Brother to Brother is the first feature for writer-director Rodney Evans and it's a remarkable achievement. The film deftly inserts archival footage as segues into the flashback scenes with the rowdy, bawdy core of the Harlem Renaissance group ( portrayed by Aunjanue Ellis as the ferocious Zora, Duane Boutte as the young Bruce, and the preternaturally gorgeous Daniel Sunjata as poet extraordinaire Langston Hughes ) . This lively crop of vivid actors helps Evans make the roaring '20s scenes jump and buzz and offer a great counterpoint to the quiet, somber present. Evans knows when to let the emotion of a scene linger or to cut away and the film is expertly paced. Both the leads give glorious performances with Mackie transcending the archetype of the Angry Young Man and bringing out the genuine pathos and pain of Perry. The stage-trained Robinson, in his first film ( playing Bruce ) , is an amazing find and plays with a simple authority that is quite astonishing. Note must also be made of the tender, forlorn jazz score by Marc Anthony Thompson ( and kudos to Evans for using the sumptuous 'Too Many Rivers' by Cassandra Wilson over the end credits ) . Opening Friday at the Landmark Century for one week only.
Holiday Movies 2004
It's been 21 years since 1983's A Christmas Story, the last certifiable holiday classic; 21 years!?! What gives? What's with all the coal that Hollywood's been putting in our stockings with their holiday movie offerings these past few seasons? I'm still pissed off about the travesty that was The Grinch ( and imagine Dr. Seuss haunting those responsible—his widow, director Ron Howard and producer Brian Grazer on alternate nights ) and depressed that this year the makers of one of my favorite Christmas books, The Polar Express, felt the need to diffuse the effortless magic of the source material. Why couldn't the adaptors have ignored the focus groups and resisted the urge to plump up the movie with stock cliffhanger scenes and topical references and characters ( of which Steven Tyler as a freaky elf is the epitome ) and trust the audience a little more?

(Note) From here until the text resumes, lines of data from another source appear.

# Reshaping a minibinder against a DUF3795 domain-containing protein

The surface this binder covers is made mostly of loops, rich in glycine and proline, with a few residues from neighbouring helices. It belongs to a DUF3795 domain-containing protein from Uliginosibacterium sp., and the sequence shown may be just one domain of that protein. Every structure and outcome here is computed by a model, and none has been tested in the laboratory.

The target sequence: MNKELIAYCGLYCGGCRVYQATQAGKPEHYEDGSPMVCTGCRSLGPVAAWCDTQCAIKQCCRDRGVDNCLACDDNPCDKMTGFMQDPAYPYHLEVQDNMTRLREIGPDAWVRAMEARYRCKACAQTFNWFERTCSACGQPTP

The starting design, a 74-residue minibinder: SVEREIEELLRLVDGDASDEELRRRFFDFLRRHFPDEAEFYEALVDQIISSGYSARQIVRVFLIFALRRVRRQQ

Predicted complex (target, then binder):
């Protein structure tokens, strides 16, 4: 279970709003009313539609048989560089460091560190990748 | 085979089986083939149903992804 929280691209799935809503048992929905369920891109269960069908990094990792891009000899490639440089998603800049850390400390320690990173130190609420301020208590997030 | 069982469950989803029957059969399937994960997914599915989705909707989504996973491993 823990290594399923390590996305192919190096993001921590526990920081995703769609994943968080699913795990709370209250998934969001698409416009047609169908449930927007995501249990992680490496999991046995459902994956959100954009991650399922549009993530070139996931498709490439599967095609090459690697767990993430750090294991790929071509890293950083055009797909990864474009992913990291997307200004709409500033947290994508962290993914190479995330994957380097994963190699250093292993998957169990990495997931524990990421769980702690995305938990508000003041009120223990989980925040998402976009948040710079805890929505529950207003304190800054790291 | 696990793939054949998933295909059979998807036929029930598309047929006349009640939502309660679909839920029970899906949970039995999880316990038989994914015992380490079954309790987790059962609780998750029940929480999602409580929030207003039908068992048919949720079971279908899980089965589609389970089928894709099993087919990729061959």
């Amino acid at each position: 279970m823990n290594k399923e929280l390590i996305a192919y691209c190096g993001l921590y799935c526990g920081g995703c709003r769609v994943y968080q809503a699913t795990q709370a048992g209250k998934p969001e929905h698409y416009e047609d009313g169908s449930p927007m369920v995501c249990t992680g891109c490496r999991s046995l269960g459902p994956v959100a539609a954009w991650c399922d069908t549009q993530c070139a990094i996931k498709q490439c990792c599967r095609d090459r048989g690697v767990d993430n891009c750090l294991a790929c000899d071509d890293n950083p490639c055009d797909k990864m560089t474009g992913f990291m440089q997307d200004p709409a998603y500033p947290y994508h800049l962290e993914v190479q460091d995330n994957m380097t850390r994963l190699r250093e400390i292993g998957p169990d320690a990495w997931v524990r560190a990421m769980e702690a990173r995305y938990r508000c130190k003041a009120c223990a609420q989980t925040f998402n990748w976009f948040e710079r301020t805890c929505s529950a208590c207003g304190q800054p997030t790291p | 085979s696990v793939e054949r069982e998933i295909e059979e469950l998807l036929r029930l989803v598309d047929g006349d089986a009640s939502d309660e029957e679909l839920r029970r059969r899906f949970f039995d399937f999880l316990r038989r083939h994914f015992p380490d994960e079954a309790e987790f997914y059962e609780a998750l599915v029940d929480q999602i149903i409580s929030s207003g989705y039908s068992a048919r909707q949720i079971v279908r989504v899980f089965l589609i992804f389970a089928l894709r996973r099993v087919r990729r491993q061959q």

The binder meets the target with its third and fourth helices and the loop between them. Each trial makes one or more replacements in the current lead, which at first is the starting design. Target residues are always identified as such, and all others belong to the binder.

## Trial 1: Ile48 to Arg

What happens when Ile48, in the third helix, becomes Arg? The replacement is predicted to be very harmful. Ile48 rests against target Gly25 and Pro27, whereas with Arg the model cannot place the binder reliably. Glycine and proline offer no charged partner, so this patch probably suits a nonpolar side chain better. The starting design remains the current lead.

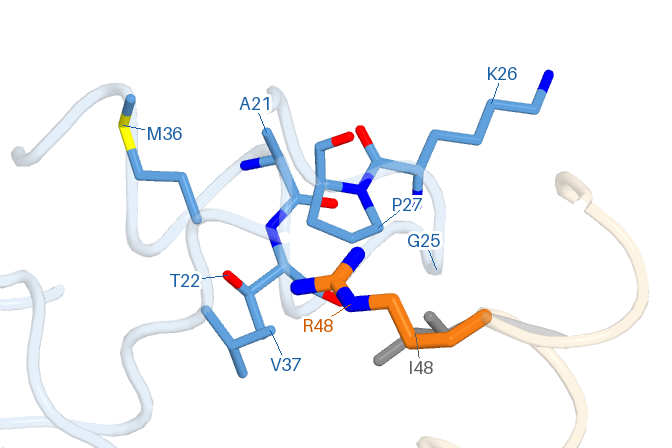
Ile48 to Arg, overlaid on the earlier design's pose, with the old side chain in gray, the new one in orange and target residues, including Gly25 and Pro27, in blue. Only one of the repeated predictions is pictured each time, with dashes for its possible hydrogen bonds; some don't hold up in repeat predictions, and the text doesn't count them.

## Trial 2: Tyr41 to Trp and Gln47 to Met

The Polar Express steps up in class, however, compared to Christmas With The Kranks, based on the slim novel by writing machine John Grisham. A thin premise to begin with, the picture is this year's Jingle All The Way ( the hideous, 'warm' 'family' 'comedy' starring Governor 'I'm Not Girlie' Schwarzenegger ) . For inexplicable reasons, Tim Allen has carved out a second career for himself starring in holiday movies and takes the lead here. Fine comedienne Jamie Lee Curtis is wasted by Joe Roth, a good producer but terrible director and the film is so loud and obnoxious that it makes a mall full of rabid Christmas shoppers seem peaceful. You notice that I'm not even mentioning this year's other misfire, Ben Affleck's latest disaster, Surviving Christmas, perhaps because this turkey disappeared of its own accord—audiences again sensing rotten meat.

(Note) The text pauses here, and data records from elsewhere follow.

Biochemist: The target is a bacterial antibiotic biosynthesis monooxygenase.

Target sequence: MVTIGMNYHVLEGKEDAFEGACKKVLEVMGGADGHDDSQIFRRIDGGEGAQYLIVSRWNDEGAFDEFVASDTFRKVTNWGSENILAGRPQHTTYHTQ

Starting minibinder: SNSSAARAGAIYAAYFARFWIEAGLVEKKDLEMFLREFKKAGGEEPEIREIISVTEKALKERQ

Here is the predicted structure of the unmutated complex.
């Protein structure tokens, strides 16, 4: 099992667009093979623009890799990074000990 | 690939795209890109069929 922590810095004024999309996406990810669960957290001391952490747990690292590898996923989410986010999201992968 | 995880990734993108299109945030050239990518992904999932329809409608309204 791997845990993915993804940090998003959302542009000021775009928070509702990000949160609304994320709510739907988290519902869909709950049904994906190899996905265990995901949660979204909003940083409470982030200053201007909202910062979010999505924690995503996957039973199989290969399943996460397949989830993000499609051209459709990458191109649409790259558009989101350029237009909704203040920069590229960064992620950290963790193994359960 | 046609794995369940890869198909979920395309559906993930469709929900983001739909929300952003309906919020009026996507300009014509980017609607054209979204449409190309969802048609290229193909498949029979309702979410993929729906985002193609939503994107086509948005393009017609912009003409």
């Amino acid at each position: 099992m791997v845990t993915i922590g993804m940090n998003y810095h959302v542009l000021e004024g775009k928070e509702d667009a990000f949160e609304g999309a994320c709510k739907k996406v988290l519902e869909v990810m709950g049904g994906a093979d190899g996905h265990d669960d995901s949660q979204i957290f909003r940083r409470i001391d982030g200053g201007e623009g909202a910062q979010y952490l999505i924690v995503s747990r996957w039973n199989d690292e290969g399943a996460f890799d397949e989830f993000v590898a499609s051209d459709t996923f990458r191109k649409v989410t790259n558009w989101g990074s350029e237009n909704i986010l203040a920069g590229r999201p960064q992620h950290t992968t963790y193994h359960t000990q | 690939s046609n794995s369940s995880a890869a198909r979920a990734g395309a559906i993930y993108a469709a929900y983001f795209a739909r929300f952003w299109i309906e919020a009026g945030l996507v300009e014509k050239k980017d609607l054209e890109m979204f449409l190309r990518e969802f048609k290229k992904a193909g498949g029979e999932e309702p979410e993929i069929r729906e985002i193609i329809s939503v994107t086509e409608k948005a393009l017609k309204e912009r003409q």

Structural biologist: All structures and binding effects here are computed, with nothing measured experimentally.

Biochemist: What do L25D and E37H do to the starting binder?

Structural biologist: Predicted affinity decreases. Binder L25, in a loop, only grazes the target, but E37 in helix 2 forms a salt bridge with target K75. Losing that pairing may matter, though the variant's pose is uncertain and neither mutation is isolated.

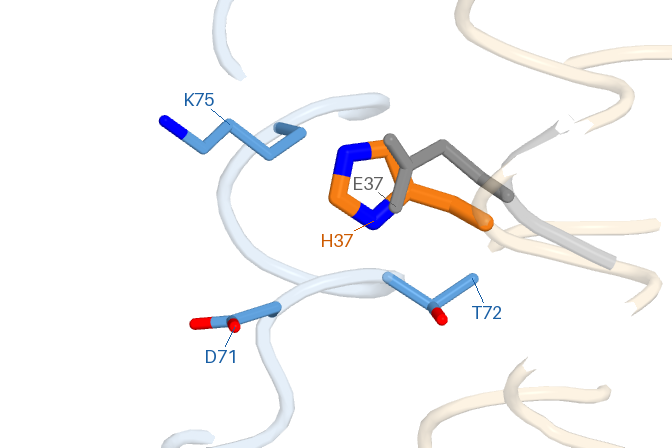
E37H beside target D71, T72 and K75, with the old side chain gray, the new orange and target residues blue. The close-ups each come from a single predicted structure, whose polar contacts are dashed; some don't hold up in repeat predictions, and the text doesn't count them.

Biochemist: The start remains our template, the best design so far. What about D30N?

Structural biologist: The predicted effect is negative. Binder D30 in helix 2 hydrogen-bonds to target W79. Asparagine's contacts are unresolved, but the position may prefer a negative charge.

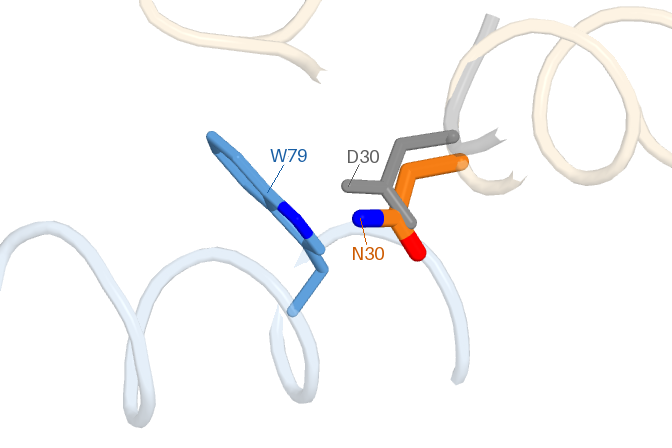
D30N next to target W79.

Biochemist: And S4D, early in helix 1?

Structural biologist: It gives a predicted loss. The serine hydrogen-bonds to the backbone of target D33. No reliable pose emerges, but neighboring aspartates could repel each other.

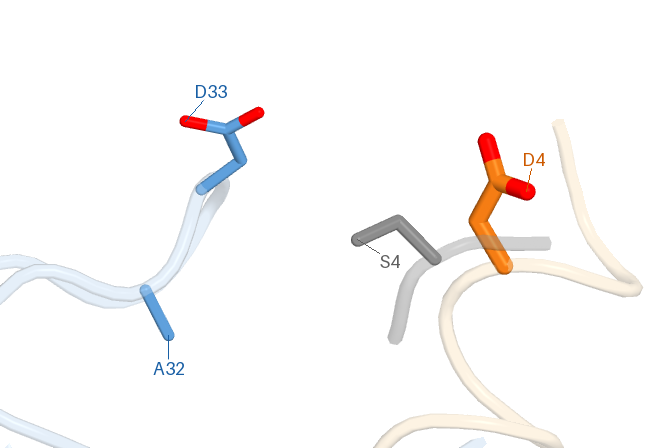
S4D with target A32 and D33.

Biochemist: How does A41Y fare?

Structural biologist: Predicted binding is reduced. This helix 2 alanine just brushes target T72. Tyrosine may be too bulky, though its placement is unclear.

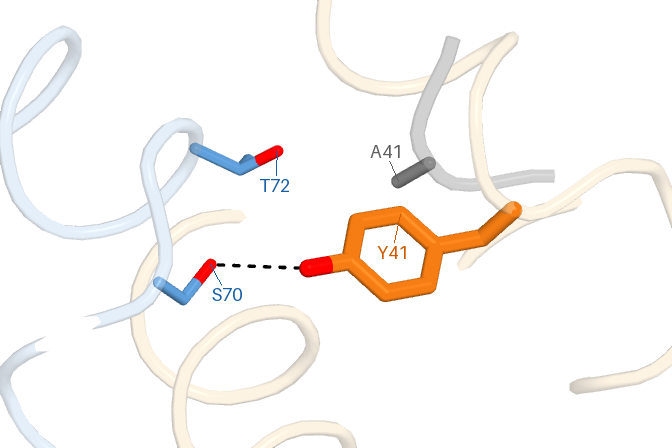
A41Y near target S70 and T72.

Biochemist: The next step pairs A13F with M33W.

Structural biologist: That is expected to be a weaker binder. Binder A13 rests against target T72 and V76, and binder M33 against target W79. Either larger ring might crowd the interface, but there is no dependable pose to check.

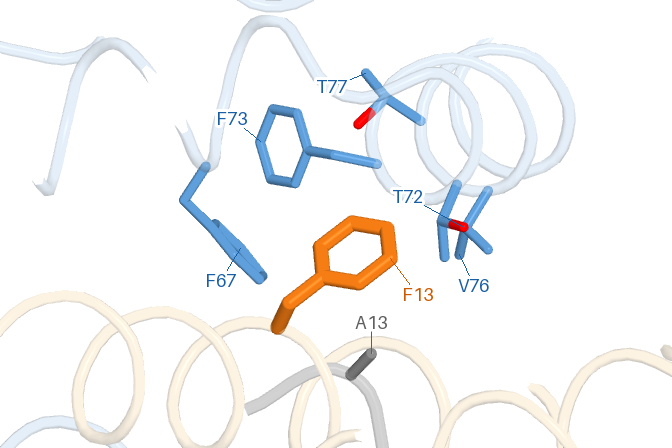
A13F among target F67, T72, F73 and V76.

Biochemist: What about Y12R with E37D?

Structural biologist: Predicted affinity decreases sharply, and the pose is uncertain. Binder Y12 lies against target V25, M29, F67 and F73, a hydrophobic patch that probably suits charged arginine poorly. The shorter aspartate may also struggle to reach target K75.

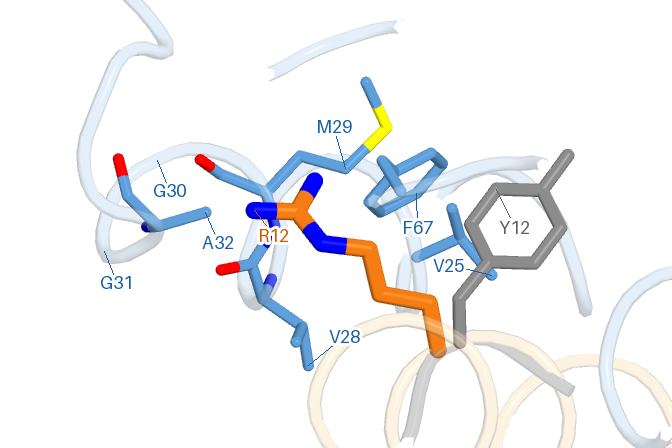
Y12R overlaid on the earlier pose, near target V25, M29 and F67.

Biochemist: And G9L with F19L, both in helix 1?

I don't mean to come off as a Scrooge because I actually love Christmas movies. A lot. Enough to look forward to a future Christmas season when Hollywood ( or a canny independent producer ) again produces another original as timeless as It's A Wonderful Life, Miracle on 34th Street, Christmas In Connecticut, and the little known but sweet Remember the Night. I have faith. I can wait. I can hope.